• Exercise:
Could you print every line from the first one of the records below through the line containing "Here is the", with both included and nothing else?
·····
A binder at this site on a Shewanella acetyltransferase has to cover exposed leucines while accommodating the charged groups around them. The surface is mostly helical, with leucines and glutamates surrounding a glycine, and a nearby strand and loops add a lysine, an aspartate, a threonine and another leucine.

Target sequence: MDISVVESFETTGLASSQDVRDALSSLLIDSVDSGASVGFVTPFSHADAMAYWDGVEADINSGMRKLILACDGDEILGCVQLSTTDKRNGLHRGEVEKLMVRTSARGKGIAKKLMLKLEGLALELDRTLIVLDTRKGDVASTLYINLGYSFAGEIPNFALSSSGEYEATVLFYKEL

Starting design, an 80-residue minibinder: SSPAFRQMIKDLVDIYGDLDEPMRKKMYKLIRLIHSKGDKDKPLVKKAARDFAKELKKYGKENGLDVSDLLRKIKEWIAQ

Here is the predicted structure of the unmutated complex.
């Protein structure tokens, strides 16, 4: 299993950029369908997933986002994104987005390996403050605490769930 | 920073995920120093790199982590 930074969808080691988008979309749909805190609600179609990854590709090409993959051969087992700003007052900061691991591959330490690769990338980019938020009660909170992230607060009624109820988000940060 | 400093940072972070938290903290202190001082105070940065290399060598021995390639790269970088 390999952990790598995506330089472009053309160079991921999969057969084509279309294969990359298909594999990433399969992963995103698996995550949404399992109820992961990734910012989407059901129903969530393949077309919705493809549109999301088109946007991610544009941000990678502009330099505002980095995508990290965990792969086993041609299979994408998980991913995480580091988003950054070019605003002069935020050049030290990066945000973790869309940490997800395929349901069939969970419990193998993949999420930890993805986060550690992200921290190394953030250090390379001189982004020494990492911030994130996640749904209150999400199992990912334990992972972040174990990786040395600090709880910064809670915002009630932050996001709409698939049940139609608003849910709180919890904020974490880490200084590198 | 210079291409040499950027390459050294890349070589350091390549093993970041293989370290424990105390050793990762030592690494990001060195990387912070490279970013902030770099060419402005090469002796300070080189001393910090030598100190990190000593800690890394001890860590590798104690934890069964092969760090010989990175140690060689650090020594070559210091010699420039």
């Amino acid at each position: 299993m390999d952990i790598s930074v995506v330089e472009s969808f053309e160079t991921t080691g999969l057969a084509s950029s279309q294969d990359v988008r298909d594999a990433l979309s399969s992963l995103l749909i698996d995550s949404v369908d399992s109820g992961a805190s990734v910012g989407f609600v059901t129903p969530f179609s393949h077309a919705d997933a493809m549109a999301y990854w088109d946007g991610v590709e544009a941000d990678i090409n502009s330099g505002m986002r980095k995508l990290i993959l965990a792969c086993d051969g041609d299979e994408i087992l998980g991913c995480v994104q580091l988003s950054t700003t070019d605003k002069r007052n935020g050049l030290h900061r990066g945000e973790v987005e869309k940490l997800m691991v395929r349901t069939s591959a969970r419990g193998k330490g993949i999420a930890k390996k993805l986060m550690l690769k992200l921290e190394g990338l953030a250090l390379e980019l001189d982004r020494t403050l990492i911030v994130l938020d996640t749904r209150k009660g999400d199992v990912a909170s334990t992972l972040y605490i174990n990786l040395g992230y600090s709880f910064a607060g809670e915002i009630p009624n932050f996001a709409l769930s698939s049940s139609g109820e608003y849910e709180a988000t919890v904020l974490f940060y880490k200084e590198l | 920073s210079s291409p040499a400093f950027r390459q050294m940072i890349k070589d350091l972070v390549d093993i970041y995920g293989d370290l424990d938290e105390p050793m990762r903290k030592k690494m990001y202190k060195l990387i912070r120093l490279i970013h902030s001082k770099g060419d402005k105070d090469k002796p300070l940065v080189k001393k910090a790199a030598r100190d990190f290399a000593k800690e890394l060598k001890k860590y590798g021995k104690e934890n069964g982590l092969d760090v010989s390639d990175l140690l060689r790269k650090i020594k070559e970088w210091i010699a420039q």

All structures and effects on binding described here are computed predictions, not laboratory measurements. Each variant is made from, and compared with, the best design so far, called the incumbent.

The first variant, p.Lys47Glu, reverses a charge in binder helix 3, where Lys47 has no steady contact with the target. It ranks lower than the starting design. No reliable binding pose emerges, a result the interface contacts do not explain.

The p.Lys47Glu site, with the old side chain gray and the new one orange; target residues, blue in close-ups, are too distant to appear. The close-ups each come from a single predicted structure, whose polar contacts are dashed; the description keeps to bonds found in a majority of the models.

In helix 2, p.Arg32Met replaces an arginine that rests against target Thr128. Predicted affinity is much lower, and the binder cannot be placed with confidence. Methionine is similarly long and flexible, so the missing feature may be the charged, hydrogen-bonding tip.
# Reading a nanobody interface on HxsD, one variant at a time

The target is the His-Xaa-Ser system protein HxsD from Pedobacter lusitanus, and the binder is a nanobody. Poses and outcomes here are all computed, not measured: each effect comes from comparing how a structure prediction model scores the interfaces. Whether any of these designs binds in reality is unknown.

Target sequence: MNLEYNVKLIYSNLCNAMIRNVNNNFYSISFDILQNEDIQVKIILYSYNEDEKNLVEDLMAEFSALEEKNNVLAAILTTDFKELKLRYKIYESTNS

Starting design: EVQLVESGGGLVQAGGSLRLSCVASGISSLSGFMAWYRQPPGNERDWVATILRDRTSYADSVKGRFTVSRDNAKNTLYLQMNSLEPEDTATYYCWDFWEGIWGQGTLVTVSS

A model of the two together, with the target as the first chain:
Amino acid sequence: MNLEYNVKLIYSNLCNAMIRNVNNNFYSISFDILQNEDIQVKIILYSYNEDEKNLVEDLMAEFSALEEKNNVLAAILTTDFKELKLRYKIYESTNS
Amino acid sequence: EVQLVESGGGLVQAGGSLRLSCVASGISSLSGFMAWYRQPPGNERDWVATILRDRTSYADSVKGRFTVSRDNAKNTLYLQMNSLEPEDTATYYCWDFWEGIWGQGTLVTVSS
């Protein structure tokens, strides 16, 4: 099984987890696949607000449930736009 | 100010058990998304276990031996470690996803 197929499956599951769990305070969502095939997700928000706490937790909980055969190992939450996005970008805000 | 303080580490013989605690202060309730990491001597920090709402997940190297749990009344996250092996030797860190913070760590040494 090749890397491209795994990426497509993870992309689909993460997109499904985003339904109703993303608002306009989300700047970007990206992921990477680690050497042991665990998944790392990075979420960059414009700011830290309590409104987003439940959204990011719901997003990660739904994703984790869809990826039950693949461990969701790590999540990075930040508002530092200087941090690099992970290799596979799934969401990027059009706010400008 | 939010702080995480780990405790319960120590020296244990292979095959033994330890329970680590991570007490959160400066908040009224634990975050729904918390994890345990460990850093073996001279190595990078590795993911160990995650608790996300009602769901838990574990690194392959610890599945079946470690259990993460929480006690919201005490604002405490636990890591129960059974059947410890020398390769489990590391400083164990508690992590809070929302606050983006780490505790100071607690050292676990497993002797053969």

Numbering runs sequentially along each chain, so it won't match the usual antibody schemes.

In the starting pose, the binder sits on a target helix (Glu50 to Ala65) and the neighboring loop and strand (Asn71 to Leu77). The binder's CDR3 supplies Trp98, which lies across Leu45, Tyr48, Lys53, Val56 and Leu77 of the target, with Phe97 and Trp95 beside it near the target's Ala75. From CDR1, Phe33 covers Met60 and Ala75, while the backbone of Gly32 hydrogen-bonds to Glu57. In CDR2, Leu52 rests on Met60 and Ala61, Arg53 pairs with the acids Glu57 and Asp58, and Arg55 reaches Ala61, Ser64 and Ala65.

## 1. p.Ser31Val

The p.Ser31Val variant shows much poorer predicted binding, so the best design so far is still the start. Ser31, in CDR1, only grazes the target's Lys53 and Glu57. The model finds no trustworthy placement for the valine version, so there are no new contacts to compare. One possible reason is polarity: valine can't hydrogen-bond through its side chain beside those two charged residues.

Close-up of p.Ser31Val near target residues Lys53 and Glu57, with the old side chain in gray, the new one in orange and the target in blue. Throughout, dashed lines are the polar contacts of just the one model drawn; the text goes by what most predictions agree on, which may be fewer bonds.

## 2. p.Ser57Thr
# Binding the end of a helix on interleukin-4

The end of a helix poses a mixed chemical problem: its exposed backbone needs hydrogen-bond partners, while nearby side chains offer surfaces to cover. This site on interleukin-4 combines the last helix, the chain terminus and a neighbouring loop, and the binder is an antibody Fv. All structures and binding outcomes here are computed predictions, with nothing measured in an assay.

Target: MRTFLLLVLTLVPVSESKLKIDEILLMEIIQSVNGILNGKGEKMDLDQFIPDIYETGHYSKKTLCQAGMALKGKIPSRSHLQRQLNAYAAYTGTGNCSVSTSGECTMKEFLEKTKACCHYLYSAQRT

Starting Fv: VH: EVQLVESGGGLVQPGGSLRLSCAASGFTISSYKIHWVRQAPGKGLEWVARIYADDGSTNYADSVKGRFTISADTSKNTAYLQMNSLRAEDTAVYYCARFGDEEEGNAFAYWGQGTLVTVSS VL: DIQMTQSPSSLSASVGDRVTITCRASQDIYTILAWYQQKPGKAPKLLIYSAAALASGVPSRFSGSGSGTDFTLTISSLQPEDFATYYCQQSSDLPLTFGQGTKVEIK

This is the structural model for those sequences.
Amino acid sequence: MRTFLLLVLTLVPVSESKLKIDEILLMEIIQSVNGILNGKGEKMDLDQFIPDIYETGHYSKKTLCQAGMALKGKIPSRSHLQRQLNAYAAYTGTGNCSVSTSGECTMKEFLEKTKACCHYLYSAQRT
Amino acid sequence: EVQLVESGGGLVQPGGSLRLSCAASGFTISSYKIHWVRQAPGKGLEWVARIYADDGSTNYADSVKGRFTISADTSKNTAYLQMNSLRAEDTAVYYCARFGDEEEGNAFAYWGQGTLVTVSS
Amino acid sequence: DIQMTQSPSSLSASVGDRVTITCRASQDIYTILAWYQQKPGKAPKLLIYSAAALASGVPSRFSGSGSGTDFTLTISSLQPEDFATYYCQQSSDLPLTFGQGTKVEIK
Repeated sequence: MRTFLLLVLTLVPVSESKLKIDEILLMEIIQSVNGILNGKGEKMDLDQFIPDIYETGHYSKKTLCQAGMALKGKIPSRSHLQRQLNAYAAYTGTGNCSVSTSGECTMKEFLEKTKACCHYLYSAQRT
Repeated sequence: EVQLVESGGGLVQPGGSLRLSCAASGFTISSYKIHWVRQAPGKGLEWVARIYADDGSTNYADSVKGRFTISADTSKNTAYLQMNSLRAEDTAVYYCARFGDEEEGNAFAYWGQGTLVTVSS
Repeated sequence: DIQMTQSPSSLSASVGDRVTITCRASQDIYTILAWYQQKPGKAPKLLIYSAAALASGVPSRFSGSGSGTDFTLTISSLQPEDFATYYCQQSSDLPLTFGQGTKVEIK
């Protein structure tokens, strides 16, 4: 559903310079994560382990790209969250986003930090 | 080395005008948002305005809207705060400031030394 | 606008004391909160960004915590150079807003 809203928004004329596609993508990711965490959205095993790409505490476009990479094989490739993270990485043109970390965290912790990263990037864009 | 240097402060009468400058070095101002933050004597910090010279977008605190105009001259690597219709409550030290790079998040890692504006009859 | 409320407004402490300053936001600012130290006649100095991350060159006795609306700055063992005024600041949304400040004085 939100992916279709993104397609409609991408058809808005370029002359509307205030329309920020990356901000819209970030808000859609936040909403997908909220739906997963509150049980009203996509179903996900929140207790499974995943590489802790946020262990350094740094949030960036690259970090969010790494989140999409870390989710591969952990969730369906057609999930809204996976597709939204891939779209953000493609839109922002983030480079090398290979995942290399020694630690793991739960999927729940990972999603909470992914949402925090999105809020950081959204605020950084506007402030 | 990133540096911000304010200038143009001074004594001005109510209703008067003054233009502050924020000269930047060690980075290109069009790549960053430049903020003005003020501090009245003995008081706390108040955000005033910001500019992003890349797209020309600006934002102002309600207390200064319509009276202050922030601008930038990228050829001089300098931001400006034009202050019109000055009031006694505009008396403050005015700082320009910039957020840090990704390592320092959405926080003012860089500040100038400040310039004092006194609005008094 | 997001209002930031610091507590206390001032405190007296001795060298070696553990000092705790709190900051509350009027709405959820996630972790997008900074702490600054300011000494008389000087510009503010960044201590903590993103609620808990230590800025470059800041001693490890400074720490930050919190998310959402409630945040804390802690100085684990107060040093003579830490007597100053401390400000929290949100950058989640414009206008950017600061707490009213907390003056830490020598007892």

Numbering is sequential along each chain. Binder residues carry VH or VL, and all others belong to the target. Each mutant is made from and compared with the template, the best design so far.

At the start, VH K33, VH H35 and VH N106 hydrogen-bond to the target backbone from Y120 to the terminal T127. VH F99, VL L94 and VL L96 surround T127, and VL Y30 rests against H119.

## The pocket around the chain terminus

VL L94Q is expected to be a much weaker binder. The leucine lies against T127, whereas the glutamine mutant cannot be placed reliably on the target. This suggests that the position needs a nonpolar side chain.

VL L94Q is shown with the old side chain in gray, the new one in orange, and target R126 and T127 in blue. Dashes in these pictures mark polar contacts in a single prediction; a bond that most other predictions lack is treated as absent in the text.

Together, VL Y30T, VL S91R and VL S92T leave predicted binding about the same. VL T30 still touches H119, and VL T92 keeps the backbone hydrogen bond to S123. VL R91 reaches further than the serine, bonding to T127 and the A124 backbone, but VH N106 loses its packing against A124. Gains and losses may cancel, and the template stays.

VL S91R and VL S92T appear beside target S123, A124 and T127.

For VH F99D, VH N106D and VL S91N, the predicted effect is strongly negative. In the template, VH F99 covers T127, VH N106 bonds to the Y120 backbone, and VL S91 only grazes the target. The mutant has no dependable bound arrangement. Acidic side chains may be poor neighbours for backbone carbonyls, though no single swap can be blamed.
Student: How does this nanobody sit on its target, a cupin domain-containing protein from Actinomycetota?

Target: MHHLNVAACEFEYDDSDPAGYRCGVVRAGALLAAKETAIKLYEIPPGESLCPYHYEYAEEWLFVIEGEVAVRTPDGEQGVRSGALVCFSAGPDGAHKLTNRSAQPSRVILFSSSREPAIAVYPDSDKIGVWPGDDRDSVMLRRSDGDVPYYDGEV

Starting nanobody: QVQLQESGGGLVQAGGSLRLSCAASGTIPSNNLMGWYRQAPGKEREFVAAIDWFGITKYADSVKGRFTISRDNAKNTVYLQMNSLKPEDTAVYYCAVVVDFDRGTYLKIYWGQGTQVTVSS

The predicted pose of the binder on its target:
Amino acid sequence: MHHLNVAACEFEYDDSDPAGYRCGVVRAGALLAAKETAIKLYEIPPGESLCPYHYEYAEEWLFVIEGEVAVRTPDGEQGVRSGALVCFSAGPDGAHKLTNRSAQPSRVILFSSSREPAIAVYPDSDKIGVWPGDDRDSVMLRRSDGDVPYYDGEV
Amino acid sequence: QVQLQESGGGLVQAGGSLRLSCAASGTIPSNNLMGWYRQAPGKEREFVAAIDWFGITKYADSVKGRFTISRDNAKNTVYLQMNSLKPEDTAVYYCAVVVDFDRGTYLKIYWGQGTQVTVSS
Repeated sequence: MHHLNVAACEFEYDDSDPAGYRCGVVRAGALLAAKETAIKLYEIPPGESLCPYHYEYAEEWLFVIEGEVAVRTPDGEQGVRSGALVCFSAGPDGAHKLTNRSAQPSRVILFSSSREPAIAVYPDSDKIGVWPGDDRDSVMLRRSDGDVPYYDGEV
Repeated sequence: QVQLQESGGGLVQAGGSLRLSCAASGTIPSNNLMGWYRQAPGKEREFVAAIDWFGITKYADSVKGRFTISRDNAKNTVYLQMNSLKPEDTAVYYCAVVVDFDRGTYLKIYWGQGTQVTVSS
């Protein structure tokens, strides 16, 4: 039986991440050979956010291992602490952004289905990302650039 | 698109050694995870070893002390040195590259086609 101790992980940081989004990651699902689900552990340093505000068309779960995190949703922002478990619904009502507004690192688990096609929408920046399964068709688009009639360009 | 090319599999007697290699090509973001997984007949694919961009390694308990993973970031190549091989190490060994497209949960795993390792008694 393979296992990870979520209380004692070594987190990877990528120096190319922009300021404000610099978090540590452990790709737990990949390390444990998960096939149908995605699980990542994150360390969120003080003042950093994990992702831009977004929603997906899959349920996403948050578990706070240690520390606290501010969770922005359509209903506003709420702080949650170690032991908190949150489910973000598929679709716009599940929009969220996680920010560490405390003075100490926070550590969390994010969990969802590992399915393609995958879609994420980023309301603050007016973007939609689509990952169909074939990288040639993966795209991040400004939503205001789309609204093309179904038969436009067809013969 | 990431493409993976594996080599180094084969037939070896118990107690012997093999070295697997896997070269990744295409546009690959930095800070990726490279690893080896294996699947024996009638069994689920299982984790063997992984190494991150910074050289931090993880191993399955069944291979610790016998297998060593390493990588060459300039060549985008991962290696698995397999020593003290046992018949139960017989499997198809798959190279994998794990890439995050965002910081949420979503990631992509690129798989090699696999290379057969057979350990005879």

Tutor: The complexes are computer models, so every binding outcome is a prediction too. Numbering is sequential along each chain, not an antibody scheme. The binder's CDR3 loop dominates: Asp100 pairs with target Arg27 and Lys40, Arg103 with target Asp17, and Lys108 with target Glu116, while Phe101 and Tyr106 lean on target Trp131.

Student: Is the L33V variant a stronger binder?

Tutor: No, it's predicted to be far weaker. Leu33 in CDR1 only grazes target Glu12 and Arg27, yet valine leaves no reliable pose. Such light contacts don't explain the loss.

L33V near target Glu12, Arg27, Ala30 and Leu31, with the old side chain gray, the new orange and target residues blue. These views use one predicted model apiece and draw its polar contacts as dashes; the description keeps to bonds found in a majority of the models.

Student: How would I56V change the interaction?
·····
• Your response:
A binder at this site on a Shewanella acetyltransferase has to cover exposed leucines while accommodating the charged groups around them. The surface is mostly helical, with leucines and glutamates surrounding a glycine, and a nearby strand and loops add a lysine, an aspartate, a threonine and another leucine.

Target sequence: MDISVVESFETTGLASSQDVRDALSSLLIDSVDSGASVGFVTPFSHADAMAYWDGVEADINSGMRKLILACDGDEILGCVQLSTTDKRNGLHRGEVEKLMVRTSARGKGIAKKLMLKLEGLALELDRTLIVLDTRKGDVASTLYINLGYSFAGEIPNFALSSSGEYEATVLFYKEL

Starting design, an 80-residue minibinder: SSPAFRQMIKDLVDIYGDLDEPMRKKMYKLIRLIHSKGDKDKPLVKKAARDFAKELKKYGKENGLDVSDLLRKIKEWIAQ

Here is the predicted structure of the unmutated complex.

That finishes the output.